When you reach the line containing "H54G, shown with target L31, D33, E34, F38" in the entries below, start writing out each line exactly, and stop after the line containing "## Mutant 4: I31Y/K100R".

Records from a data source
*** Begin section ***

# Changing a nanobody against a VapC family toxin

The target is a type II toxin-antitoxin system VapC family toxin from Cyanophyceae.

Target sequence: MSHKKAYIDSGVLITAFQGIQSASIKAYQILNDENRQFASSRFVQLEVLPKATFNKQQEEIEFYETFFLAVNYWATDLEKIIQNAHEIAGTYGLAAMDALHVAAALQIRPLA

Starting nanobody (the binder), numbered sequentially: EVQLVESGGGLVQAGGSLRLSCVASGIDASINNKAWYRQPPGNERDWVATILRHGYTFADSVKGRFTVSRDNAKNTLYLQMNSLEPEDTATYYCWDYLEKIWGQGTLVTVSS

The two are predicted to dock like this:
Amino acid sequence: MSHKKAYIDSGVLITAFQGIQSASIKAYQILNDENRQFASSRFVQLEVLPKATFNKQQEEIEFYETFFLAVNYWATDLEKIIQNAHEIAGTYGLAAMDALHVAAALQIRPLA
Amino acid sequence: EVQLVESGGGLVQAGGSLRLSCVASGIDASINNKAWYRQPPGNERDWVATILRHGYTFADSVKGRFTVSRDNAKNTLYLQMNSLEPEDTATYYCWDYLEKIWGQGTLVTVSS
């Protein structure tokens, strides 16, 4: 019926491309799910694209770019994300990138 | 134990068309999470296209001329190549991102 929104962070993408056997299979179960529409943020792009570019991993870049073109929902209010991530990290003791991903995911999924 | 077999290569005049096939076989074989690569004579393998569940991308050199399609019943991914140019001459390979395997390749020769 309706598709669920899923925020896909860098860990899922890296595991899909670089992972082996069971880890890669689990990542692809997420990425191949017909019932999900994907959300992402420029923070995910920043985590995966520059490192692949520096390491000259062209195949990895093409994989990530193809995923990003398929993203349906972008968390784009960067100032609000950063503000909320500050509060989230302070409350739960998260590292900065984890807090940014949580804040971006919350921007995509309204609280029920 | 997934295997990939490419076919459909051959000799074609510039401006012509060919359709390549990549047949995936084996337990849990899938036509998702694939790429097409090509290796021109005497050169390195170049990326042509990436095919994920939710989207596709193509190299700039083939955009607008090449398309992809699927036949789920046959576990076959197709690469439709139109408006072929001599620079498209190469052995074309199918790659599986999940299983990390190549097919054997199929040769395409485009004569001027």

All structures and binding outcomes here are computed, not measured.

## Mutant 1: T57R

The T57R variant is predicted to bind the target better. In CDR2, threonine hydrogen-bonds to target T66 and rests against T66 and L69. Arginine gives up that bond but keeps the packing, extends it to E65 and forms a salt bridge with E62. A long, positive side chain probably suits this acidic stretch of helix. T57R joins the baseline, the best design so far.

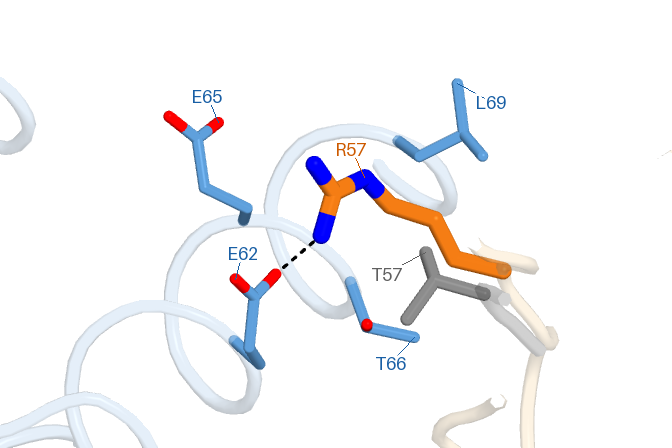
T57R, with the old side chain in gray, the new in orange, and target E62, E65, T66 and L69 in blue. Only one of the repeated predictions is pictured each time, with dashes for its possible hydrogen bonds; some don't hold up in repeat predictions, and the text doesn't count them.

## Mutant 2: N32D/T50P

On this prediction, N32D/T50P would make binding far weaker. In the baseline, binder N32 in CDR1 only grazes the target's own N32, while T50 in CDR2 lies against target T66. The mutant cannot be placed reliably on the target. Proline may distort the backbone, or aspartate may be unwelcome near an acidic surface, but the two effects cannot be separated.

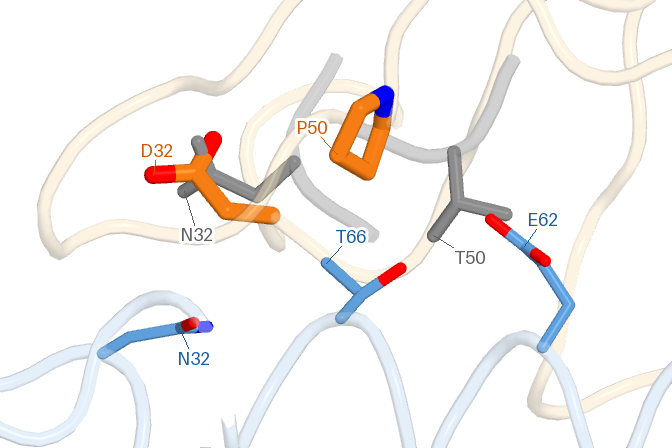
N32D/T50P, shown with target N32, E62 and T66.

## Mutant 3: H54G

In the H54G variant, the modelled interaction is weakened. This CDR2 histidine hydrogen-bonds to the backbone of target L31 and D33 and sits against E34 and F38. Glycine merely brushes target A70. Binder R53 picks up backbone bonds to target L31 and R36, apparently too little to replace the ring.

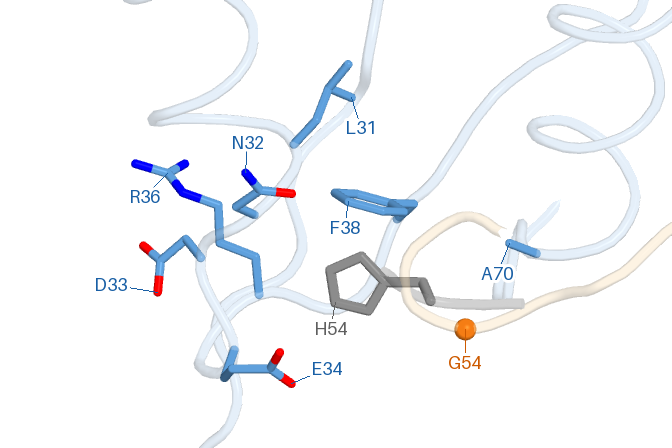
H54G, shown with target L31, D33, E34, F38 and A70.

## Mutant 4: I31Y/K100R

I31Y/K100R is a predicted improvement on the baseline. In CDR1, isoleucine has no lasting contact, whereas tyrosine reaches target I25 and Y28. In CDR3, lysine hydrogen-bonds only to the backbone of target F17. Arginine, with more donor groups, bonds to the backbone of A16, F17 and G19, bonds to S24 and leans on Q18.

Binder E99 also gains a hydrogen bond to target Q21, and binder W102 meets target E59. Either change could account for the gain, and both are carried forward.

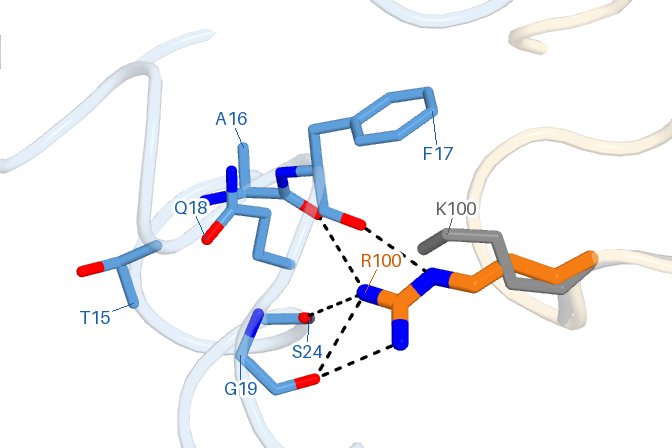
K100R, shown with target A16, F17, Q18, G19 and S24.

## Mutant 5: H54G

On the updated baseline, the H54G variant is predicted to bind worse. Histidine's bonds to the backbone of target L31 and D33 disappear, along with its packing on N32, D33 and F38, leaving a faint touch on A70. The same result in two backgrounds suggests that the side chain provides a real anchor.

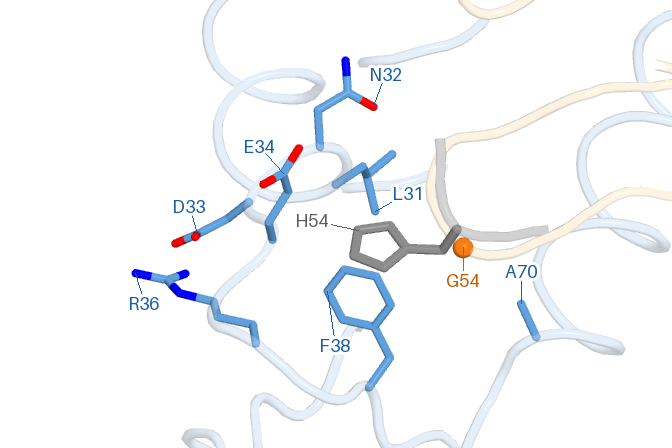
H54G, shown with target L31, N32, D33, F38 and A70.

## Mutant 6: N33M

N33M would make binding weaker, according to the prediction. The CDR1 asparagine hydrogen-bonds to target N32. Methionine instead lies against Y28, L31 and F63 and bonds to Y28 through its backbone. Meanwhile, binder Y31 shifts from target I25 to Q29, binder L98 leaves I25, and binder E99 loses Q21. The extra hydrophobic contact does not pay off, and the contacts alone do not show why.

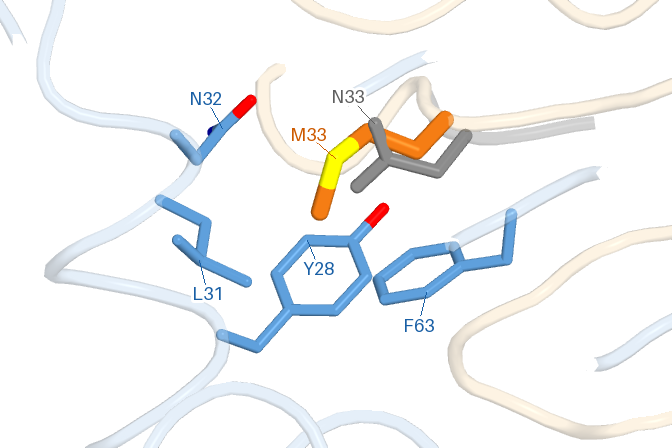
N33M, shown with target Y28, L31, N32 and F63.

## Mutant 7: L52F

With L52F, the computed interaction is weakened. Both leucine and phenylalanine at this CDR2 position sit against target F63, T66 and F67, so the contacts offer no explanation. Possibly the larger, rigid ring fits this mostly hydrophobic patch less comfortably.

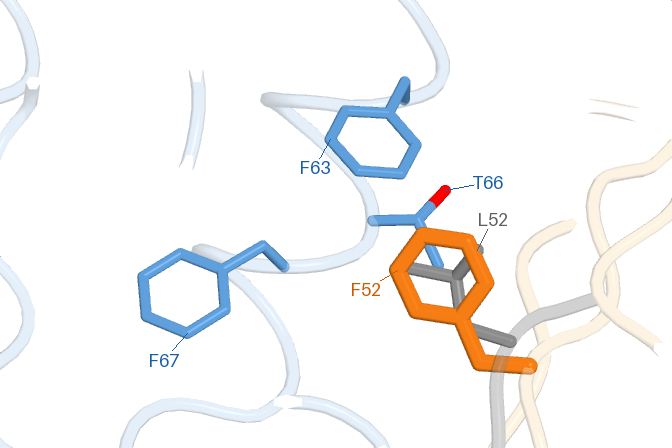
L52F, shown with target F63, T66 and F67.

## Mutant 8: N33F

*** End section ***

* [Answer to this problem]
H54G, shown with target L31, D33, E34, F38 and A70.

## Mutant 4: I31Y/K100R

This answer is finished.